TASK INPUTS:
****
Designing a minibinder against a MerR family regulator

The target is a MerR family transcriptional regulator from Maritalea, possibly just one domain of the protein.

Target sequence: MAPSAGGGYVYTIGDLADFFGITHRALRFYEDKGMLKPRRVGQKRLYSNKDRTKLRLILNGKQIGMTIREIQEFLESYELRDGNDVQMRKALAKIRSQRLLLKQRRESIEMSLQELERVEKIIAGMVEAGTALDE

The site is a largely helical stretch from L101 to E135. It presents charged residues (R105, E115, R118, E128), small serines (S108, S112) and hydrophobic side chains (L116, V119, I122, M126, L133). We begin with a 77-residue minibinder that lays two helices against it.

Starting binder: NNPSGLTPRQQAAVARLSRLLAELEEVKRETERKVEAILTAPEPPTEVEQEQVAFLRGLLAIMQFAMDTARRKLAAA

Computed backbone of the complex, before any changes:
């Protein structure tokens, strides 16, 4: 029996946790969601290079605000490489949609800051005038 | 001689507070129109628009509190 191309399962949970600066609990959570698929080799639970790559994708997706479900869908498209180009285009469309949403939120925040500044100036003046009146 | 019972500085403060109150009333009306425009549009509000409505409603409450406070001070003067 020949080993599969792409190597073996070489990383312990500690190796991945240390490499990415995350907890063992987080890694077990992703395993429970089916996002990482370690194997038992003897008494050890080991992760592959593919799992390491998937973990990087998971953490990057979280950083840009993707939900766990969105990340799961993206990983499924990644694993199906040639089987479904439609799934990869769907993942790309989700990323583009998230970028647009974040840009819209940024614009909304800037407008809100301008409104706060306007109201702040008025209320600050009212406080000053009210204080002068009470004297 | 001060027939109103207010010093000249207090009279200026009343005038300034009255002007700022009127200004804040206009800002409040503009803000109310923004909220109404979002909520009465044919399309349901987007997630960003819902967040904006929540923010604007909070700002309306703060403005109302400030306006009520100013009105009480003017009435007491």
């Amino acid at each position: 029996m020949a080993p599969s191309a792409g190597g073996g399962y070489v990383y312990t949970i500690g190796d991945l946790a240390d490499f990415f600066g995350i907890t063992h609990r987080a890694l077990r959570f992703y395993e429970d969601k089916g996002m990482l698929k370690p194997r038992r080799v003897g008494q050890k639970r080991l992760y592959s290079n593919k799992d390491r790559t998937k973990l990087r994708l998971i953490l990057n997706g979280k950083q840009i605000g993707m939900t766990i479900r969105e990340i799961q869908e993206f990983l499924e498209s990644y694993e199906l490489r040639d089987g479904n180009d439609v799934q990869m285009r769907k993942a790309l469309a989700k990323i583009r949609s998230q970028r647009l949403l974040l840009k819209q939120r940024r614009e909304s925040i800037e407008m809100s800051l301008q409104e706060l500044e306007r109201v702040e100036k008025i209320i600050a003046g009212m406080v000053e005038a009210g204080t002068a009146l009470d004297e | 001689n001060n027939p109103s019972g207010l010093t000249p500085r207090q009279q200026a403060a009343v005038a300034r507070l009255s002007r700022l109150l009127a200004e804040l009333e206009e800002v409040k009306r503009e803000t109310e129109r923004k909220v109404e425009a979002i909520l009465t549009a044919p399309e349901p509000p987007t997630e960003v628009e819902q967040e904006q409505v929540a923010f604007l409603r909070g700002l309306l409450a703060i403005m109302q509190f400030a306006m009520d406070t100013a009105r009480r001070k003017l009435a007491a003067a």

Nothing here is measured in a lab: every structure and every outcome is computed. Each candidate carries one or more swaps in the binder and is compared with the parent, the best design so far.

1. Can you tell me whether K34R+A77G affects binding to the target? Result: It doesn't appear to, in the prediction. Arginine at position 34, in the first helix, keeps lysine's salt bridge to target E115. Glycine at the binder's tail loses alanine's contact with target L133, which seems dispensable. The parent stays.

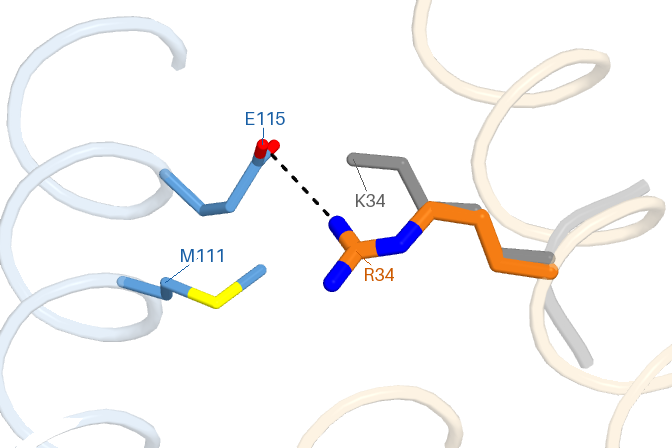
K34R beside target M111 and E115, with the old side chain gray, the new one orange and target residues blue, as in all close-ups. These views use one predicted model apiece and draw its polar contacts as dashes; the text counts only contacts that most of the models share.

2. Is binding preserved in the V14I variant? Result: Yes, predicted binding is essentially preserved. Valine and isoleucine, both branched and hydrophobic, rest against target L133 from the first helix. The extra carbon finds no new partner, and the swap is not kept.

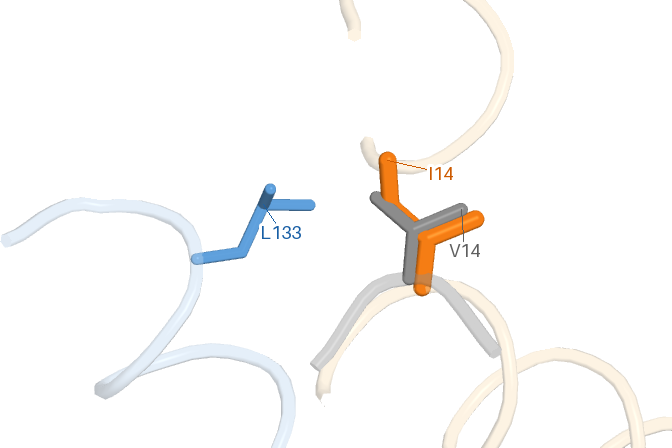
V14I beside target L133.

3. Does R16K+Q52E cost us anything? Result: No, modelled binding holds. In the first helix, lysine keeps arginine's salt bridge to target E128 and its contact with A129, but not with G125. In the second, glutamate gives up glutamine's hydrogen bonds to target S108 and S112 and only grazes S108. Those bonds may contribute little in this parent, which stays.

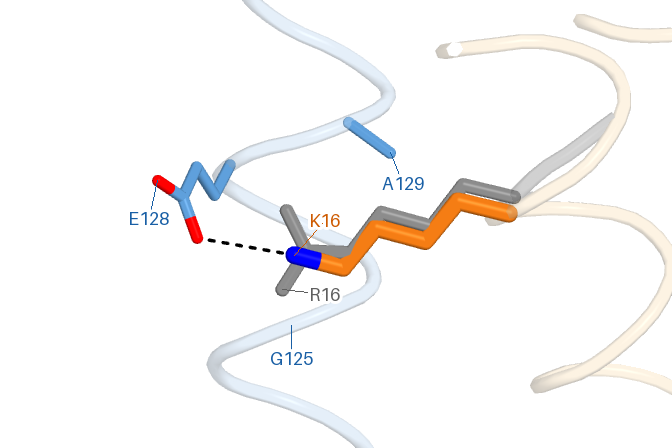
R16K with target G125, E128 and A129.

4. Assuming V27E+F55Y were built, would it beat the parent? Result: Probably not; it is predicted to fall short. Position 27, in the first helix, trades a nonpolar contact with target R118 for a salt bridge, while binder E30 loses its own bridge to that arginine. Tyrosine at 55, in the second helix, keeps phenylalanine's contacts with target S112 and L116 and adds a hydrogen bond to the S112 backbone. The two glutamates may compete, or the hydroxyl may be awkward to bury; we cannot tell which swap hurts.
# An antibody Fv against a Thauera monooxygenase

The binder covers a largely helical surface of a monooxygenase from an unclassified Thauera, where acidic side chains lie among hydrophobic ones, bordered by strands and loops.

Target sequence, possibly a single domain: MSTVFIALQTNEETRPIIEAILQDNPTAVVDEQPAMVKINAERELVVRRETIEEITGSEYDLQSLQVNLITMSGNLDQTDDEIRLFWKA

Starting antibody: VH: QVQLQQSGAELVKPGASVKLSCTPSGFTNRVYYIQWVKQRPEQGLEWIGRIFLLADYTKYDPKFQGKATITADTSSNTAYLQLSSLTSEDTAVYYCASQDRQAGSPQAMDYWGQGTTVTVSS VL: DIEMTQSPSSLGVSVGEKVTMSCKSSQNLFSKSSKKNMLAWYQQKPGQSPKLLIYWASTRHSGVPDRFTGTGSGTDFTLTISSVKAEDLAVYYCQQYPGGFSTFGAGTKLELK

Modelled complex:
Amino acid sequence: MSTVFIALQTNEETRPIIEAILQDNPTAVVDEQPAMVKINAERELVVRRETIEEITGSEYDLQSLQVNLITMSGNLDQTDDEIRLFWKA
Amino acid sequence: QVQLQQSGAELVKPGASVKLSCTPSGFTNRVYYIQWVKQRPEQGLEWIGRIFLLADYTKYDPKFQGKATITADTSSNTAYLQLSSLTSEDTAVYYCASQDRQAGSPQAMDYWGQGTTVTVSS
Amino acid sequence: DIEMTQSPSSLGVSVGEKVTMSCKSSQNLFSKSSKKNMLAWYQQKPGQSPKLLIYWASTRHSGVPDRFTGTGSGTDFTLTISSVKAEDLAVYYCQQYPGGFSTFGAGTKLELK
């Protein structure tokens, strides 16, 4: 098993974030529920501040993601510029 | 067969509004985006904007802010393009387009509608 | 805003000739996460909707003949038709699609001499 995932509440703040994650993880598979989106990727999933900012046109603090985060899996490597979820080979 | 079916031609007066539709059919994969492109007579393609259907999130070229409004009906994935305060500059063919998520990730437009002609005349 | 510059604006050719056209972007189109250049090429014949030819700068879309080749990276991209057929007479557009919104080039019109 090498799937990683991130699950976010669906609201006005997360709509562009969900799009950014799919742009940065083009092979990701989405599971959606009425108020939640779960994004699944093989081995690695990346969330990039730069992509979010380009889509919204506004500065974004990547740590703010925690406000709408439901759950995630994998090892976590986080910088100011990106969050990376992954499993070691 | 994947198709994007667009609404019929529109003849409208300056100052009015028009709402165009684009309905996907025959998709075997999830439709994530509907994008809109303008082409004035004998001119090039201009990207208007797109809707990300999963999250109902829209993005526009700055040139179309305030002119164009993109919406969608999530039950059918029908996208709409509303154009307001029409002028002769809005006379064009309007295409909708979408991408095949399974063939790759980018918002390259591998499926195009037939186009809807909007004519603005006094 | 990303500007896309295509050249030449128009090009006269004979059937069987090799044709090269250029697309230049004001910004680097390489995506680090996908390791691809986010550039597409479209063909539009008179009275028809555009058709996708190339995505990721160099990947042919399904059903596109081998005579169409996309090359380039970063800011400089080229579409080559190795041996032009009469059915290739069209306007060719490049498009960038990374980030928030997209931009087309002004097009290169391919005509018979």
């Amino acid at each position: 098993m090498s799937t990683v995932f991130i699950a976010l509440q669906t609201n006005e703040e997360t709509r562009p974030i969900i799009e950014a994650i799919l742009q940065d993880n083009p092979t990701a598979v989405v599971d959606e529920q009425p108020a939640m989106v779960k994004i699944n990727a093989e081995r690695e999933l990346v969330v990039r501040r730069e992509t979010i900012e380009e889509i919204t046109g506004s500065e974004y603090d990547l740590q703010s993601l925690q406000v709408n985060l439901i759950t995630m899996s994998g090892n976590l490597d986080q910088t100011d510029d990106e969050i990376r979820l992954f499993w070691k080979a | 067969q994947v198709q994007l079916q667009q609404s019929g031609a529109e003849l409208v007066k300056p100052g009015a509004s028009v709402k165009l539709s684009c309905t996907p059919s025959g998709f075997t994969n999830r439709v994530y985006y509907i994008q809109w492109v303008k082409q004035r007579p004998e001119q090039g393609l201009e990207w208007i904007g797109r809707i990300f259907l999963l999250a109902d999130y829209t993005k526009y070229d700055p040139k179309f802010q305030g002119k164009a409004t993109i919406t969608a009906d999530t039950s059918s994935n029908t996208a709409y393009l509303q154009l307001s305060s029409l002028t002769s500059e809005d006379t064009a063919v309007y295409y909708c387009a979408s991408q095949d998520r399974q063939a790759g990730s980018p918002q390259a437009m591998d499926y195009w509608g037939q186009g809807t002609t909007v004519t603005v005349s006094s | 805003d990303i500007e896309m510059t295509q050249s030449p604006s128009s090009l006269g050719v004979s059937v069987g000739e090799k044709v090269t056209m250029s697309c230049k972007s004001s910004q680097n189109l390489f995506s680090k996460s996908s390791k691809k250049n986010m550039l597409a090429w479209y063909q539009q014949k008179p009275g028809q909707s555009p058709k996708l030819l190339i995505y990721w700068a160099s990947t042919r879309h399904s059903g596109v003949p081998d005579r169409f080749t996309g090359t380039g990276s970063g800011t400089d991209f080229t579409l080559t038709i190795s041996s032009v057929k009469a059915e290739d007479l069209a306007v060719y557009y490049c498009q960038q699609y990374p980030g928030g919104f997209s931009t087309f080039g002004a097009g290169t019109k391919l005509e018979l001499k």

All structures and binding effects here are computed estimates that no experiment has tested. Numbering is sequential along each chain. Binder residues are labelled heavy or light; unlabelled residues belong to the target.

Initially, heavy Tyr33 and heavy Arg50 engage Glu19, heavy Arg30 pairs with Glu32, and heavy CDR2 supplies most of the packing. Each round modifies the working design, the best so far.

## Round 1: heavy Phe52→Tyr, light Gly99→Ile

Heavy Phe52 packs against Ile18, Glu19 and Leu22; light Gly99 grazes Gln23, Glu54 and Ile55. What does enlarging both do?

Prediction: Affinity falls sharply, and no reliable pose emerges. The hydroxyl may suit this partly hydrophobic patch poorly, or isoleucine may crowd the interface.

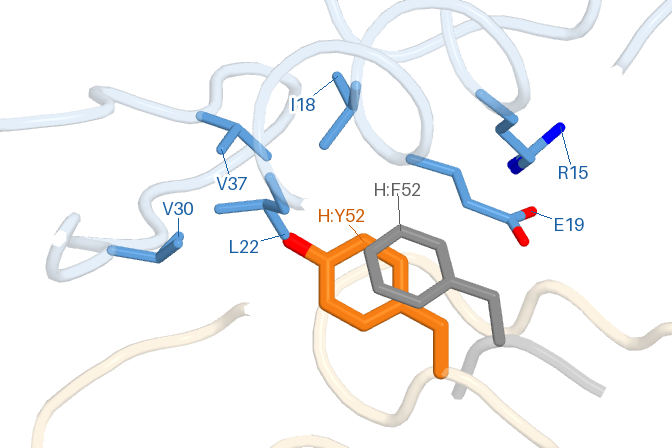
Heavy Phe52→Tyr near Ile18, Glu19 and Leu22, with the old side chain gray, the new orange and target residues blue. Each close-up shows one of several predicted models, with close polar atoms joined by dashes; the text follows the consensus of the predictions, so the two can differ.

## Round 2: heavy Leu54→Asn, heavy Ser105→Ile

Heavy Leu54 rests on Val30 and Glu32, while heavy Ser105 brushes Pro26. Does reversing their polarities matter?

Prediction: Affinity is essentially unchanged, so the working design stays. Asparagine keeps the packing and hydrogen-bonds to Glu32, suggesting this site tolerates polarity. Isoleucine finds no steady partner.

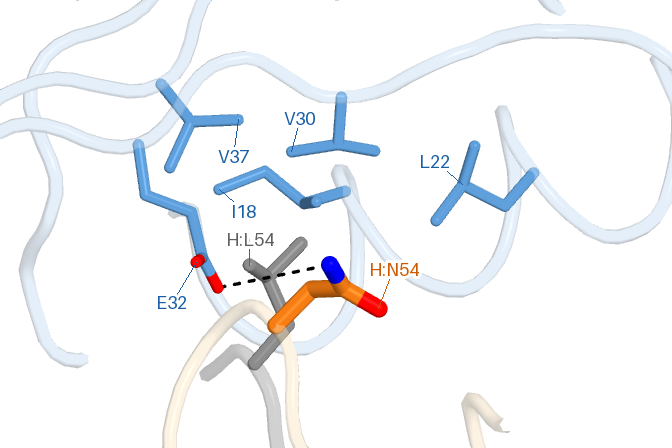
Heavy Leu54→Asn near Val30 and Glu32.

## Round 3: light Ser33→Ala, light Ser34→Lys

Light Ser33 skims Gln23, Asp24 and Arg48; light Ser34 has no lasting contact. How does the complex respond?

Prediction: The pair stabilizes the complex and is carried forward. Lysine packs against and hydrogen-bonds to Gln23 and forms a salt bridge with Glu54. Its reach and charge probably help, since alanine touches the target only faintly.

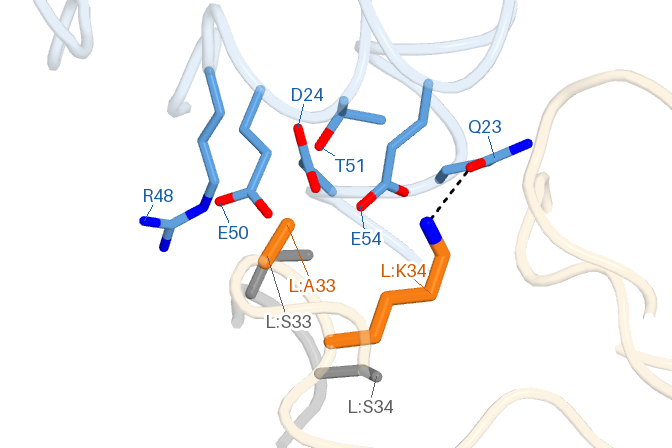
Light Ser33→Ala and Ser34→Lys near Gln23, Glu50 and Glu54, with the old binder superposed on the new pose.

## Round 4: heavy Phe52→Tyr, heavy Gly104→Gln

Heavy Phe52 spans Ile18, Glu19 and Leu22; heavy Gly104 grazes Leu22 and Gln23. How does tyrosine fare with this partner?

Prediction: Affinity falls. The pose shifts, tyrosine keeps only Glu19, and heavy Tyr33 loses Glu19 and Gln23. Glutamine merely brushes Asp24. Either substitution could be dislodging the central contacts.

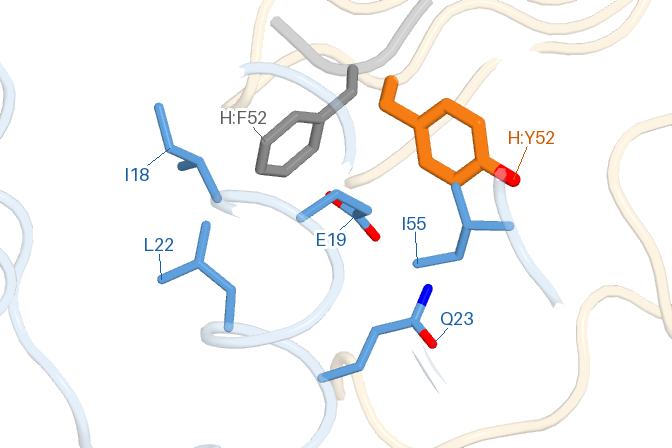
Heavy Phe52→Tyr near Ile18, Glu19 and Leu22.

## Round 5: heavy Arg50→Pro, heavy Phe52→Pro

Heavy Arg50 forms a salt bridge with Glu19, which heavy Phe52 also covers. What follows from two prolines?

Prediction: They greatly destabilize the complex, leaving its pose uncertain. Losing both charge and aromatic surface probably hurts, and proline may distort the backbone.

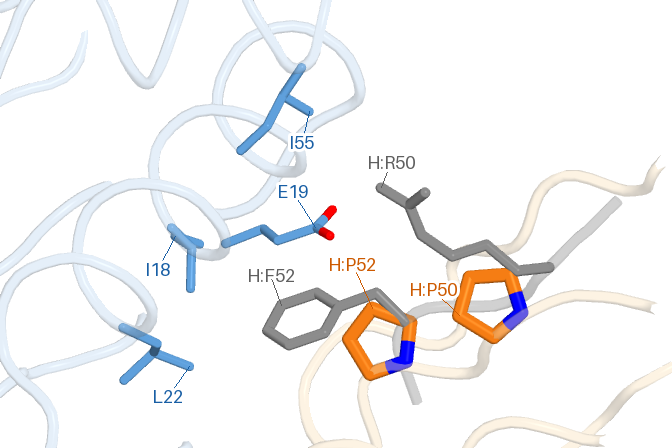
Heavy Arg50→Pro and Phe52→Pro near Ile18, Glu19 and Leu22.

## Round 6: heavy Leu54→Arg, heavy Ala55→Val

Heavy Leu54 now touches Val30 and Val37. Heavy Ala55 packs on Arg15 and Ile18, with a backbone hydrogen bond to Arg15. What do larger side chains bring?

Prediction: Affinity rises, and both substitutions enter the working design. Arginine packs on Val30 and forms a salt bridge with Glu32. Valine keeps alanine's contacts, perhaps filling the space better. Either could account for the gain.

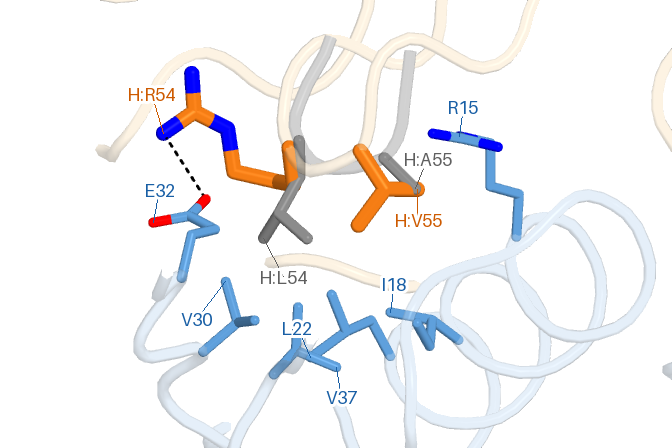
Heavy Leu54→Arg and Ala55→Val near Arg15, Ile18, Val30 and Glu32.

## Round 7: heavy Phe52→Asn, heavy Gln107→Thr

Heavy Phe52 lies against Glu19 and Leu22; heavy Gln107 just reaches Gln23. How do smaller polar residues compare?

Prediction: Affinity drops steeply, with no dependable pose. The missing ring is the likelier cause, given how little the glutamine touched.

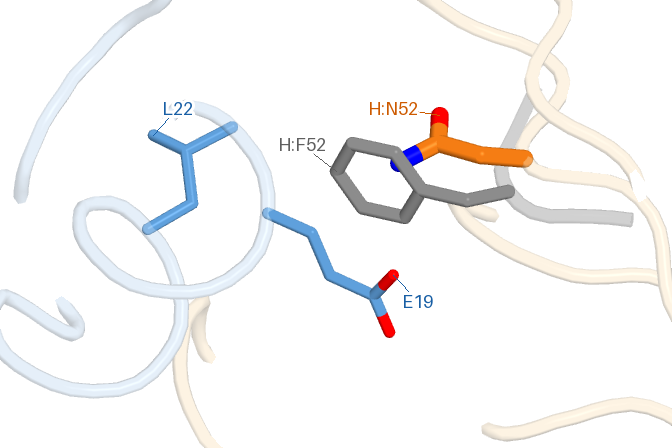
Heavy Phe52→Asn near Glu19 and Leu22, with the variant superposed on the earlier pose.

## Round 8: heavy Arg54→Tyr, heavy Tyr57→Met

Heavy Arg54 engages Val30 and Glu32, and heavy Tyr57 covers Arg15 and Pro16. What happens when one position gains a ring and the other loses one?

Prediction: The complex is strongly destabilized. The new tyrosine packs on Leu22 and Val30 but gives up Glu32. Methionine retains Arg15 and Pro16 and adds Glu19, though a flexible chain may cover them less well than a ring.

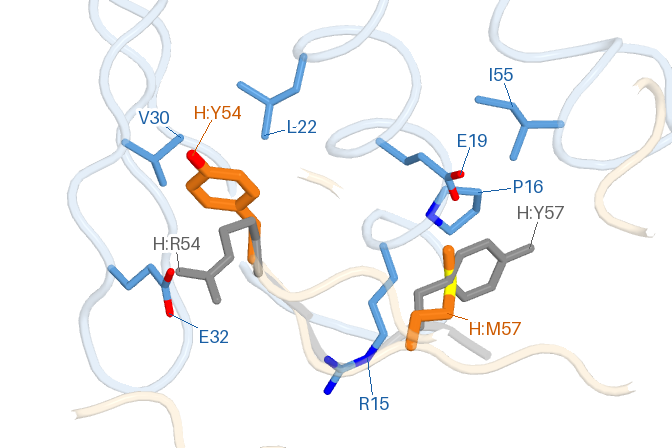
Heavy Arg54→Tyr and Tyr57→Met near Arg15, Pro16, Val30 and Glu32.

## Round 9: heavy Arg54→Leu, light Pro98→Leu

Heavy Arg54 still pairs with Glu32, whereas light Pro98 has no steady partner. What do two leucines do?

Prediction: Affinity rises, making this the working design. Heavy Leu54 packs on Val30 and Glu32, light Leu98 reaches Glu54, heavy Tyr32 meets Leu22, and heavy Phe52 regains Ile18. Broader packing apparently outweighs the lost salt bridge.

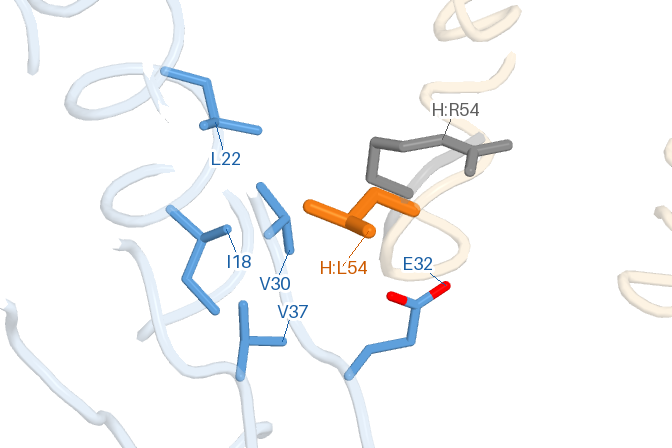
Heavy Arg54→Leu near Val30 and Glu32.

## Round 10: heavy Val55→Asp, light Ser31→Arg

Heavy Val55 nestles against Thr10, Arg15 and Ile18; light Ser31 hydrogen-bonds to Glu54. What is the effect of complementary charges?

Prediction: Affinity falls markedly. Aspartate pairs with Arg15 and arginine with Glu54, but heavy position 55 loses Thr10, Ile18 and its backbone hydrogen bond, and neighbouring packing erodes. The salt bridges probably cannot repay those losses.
****
BRIEF: Among the lines above, the one with "## Round 5: heavy Arg50→Pro, heavy Phe52→Pro" opens the part to repeat and the one with "Heavy Arg54→Leu near Val30 and Glu32." closes it; repeat only that part exactly, with no pictures.

EXPECTED ANSWER:
## Round 5: heavy Arg50→Pro, heavy Phe52→Pro

Heavy Arg50 forms a salt bridge with Glu19, which heavy Phe52 also covers. What follows from two prolines?

Prediction: They greatly destabilize the complex, leaving its pose uncertain. Losing both charge and aromatic surface probably hurts, and proline may distort the backbone.

Heavy Arg50→Pro and Phe52→Pro near Ile18, Glu19 and Leu22.

## Round 6: heavy Leu54→Arg, heavy Ala55→Val

Heavy Leu54 now touches Val30 and Val37. Heavy Ala55 packs on Arg15 and Ile18, with a backbone hydrogen bond to Arg15. What do larger side chains bring?

Prediction: Affinity rises, and both substitutions enter the working design. Arginine packs on Val30 and forms a salt bridge with Glu32. Valine keeps alanine's contacts, perhaps filling the space better. Either could account for the gain.

Heavy Leu54→Arg and Ala55→Val near Arg15, Ile18, Val30 and Glu32.

## Round 7: heavy Phe52→Asn, heavy Gln107→Thr

Heavy Phe52 lies against Glu19 and Leu22; heavy Gln107 just reaches Gln23. How do smaller polar residues compare?

Prediction: Affinity drops steeply, with no dependable pose. The missing ring is the likelier cause, given how little the glutamine touched.

Heavy Phe52→Asn near Glu19 and Leu22, with the variant superposed on the earlier pose.

## Round 8: heavy Arg54→Tyr, heavy Tyr57→Met

Heavy Arg54 engages Val30 and Glu32, and heavy Tyr57 covers Arg15 and Pro16. What happens when one position gains a ring and the other loses one?

Prediction: The complex is strongly destabilized. The new tyrosine packs on Leu22 and Val30 but gives up Glu32. Methionine retains Arg15 and Pro16 and adds Glu19, though a flexible chain may cover them less well than a ring.

Heavy Arg54→Tyr and Tyr57→Met near Arg15, Pro16, Val30 and Glu32.

## Round 9: heavy Arg54→Leu, light Pro98→Leu

Heavy Arg54 still pairs with Glu32, whereas light Pro98 has no steady partner. What do two leucines do?

Prediction: Affinity rises, making this the working design. Heavy Leu54 packs on Val30 and Glu32, light Leu98 reaches Glu54, heavy Tyr32 meets Leu22, and heavy Phe52 regains Ile18. Broader packing apparently outweighs the lost salt bridge.

Heavy Arg54→Leu near Val30 and Glu32.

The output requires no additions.